Thrashing on Troeger Farm, 1886--Revision/Burning Away the Chaff
Thomas Hart Benton could have covered a post office wall
with you all, made your lives an allegory of horses v. steam.
I will make no parables , nor will I feed the thousands.
The bread I eat comes to me whole. The crusts I break
by hand and dip into cool, pasteurized milk.
I buy loaves as large and distant as your relative heads.
Thrashing on Troeger Farm, 1886
On the post office wall, you appear to have stopped for a mural.
Thomas Hart Benton would have colored you,
my brothers, my sisters, your horses in sepia and autumn.
He would have coursed his allegories and training
all across the regions of your faces and your fields.
The small, tough world of your love turns up for the thrashing
you give to one another and to the earth in 1886.

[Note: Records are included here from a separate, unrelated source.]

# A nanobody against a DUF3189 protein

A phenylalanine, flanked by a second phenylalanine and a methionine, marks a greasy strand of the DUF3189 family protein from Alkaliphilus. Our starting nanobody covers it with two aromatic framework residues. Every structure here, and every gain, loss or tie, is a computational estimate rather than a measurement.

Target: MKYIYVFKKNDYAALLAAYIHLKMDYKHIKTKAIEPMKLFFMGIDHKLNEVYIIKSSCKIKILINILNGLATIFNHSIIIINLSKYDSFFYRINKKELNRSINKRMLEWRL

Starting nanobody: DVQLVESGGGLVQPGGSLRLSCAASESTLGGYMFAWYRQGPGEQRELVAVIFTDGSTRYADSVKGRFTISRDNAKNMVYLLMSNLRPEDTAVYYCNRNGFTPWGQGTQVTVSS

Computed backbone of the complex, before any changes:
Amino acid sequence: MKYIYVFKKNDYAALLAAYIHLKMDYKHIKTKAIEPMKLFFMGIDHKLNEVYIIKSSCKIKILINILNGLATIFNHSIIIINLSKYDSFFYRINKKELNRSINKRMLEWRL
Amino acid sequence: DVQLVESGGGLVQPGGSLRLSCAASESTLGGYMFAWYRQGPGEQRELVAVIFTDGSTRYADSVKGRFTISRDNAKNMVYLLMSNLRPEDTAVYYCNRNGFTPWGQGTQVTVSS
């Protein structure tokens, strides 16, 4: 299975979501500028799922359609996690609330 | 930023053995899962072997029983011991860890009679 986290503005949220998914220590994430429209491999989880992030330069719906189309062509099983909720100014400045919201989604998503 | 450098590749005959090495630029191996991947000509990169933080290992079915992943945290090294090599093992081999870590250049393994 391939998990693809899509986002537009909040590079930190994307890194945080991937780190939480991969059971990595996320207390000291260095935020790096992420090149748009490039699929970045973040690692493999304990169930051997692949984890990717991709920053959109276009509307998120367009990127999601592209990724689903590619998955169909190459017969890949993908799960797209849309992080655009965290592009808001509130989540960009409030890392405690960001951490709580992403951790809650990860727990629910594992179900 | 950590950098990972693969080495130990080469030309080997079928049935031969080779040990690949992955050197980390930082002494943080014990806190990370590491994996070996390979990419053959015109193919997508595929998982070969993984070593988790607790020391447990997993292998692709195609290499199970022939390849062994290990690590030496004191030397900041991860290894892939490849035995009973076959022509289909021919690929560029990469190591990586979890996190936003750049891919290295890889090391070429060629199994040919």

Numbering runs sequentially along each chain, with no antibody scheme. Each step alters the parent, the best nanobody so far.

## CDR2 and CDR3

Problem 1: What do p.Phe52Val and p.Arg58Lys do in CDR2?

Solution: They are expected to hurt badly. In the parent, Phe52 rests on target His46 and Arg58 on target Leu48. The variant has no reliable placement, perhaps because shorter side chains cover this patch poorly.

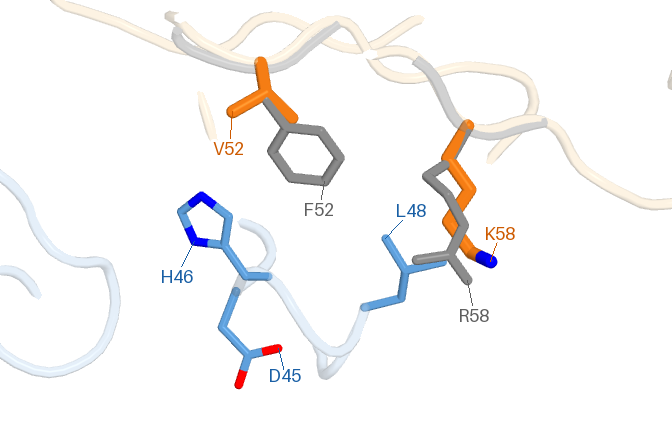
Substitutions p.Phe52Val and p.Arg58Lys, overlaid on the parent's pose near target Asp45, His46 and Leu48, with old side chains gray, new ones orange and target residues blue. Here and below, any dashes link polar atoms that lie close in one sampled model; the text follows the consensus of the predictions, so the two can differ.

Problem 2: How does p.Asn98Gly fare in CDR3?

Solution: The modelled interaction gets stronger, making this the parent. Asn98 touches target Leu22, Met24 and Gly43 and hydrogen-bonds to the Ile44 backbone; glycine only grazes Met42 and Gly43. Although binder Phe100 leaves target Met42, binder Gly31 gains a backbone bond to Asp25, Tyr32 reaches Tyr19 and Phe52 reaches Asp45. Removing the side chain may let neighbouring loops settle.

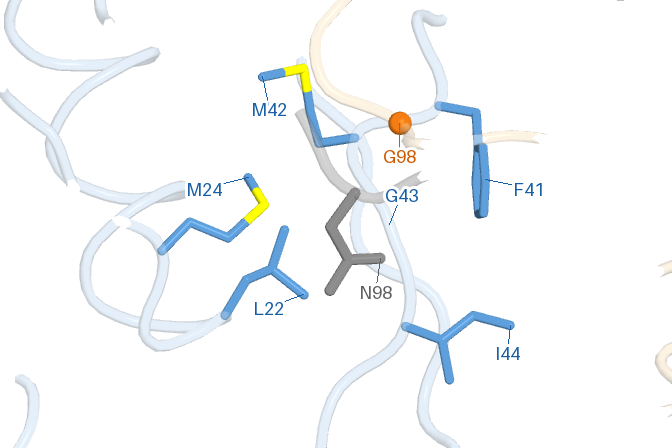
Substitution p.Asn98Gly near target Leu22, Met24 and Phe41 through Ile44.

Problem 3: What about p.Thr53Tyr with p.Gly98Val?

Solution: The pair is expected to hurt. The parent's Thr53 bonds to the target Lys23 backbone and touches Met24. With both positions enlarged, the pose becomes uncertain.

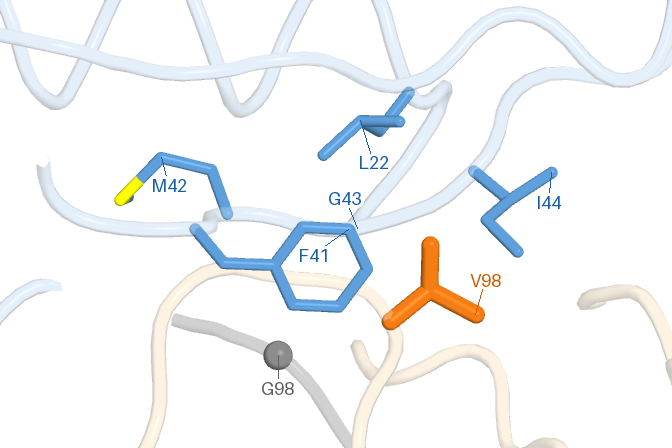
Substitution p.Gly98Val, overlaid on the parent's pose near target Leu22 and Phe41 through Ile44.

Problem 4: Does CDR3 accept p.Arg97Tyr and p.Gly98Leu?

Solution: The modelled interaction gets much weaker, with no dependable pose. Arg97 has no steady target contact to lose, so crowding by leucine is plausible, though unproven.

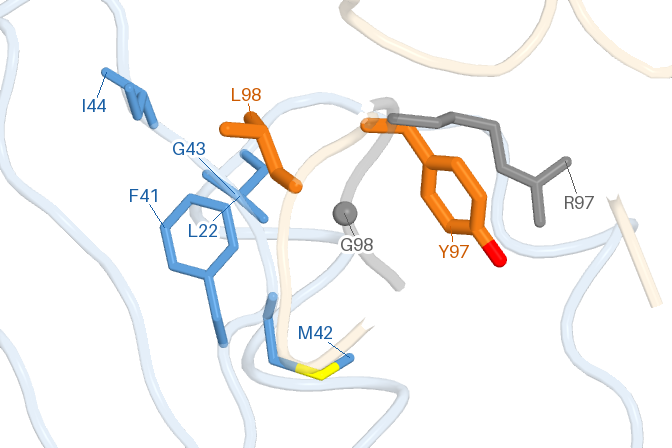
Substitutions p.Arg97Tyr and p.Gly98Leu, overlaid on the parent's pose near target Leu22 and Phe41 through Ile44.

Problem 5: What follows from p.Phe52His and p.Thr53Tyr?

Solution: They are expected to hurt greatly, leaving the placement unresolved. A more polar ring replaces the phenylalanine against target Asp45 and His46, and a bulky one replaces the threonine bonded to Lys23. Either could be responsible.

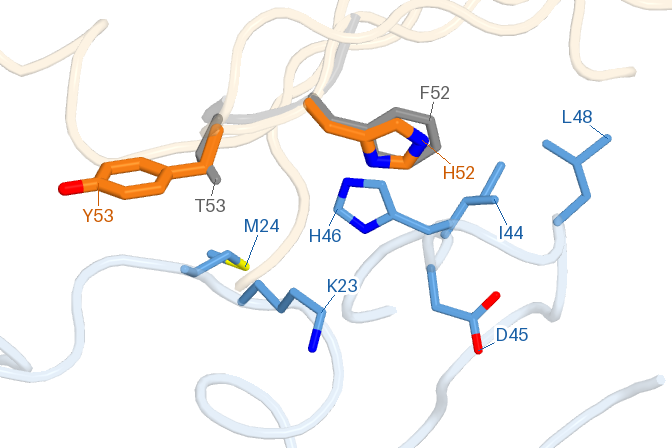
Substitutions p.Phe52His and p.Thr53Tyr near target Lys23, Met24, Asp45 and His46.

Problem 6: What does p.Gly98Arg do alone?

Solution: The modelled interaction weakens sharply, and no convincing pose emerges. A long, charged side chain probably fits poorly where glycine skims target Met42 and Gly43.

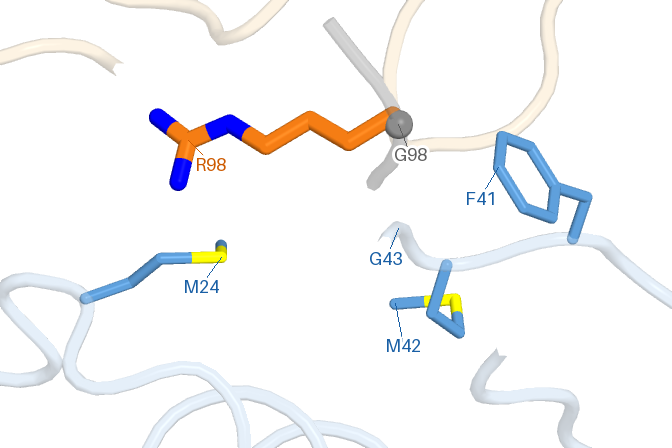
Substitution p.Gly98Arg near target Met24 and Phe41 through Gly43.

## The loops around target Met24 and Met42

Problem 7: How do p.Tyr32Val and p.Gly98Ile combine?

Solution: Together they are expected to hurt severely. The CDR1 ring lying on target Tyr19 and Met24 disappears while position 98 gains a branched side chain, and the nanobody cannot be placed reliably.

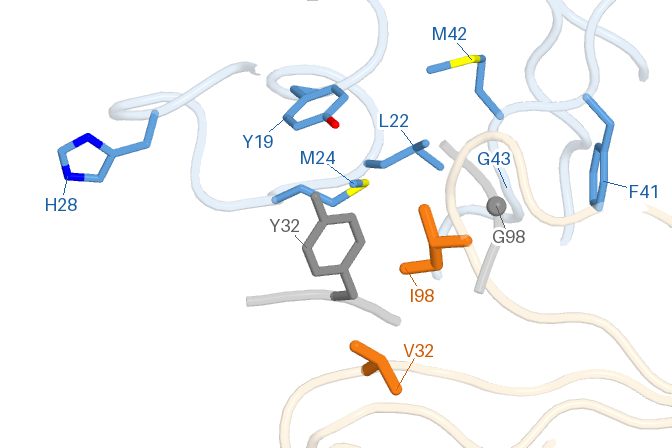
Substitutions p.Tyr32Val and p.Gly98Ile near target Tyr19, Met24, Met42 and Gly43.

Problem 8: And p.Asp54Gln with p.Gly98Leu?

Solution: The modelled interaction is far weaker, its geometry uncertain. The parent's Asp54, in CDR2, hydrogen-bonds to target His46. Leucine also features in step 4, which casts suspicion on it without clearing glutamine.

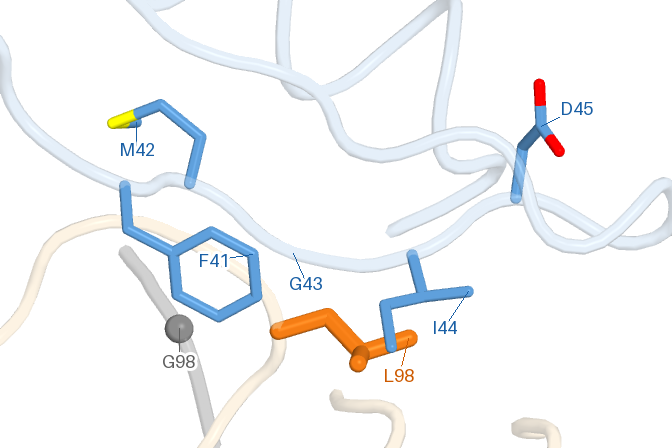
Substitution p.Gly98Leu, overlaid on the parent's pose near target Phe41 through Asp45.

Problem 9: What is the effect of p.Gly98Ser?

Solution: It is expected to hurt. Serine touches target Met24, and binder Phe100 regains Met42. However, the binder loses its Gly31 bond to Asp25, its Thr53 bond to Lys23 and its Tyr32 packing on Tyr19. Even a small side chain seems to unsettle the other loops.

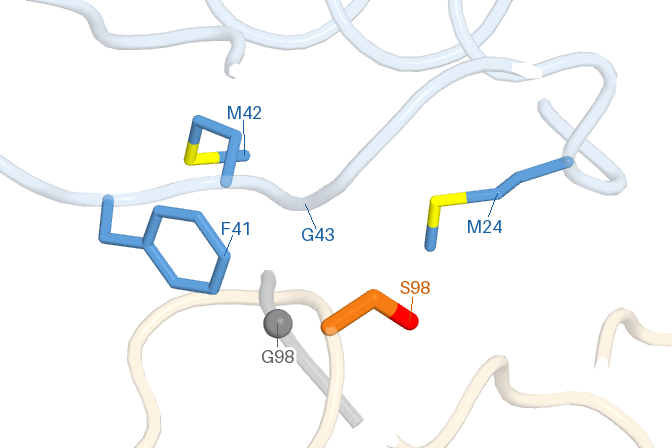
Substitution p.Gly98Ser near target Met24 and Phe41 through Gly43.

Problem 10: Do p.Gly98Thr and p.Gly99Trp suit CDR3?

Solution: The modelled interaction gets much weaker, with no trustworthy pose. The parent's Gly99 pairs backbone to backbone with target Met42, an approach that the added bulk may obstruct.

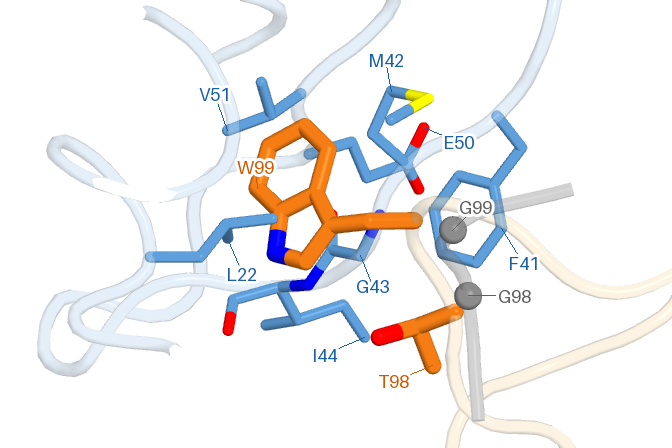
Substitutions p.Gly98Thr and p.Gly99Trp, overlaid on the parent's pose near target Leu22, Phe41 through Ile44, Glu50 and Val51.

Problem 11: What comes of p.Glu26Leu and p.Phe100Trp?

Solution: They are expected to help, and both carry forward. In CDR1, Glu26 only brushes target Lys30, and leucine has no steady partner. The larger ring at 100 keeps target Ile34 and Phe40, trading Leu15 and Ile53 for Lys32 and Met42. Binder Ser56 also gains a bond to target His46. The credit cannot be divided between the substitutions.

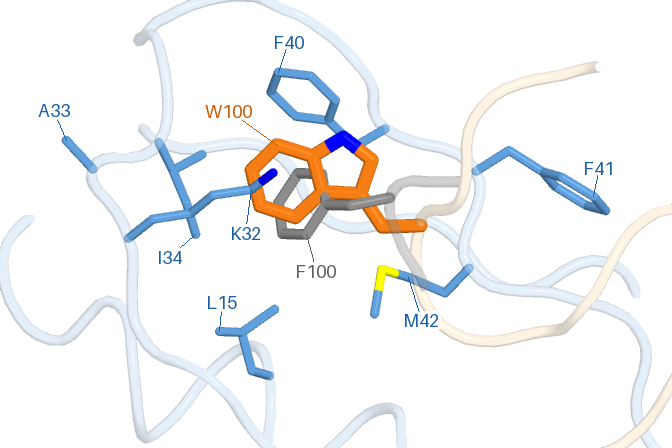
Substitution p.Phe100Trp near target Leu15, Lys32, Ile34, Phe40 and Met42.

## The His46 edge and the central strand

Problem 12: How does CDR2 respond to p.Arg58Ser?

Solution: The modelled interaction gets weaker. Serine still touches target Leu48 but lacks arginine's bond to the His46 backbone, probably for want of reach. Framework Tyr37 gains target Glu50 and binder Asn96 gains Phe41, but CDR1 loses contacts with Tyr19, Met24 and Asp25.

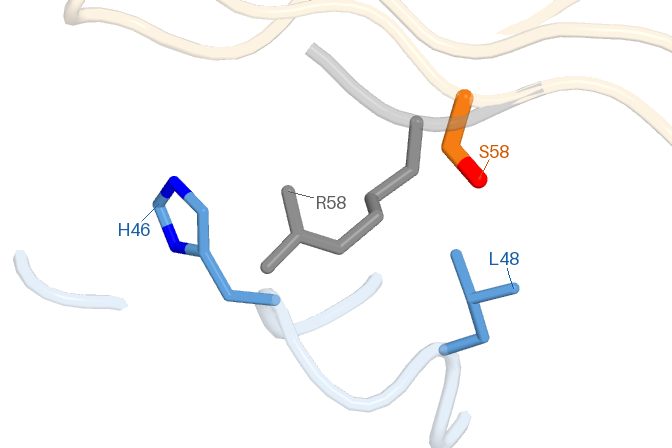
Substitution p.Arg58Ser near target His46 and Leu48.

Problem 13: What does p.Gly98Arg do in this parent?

A few beasts walk the circle and grain separates
away the straw that breaks as it should;
you know from memory how to burn the chaff,
and how to grind and bake grains to sustain
a body of work I have never been in. Belief
for me comes easy, without gnarled limbs or crooked and curved spines.
I have made no parables, nor have I fed the thousands.
Most of my bread comes to me in perfection. The crusts I break
by hand and dip into cool, pasteurized milk.
I buy it in loaves as large and distant as your relative heads.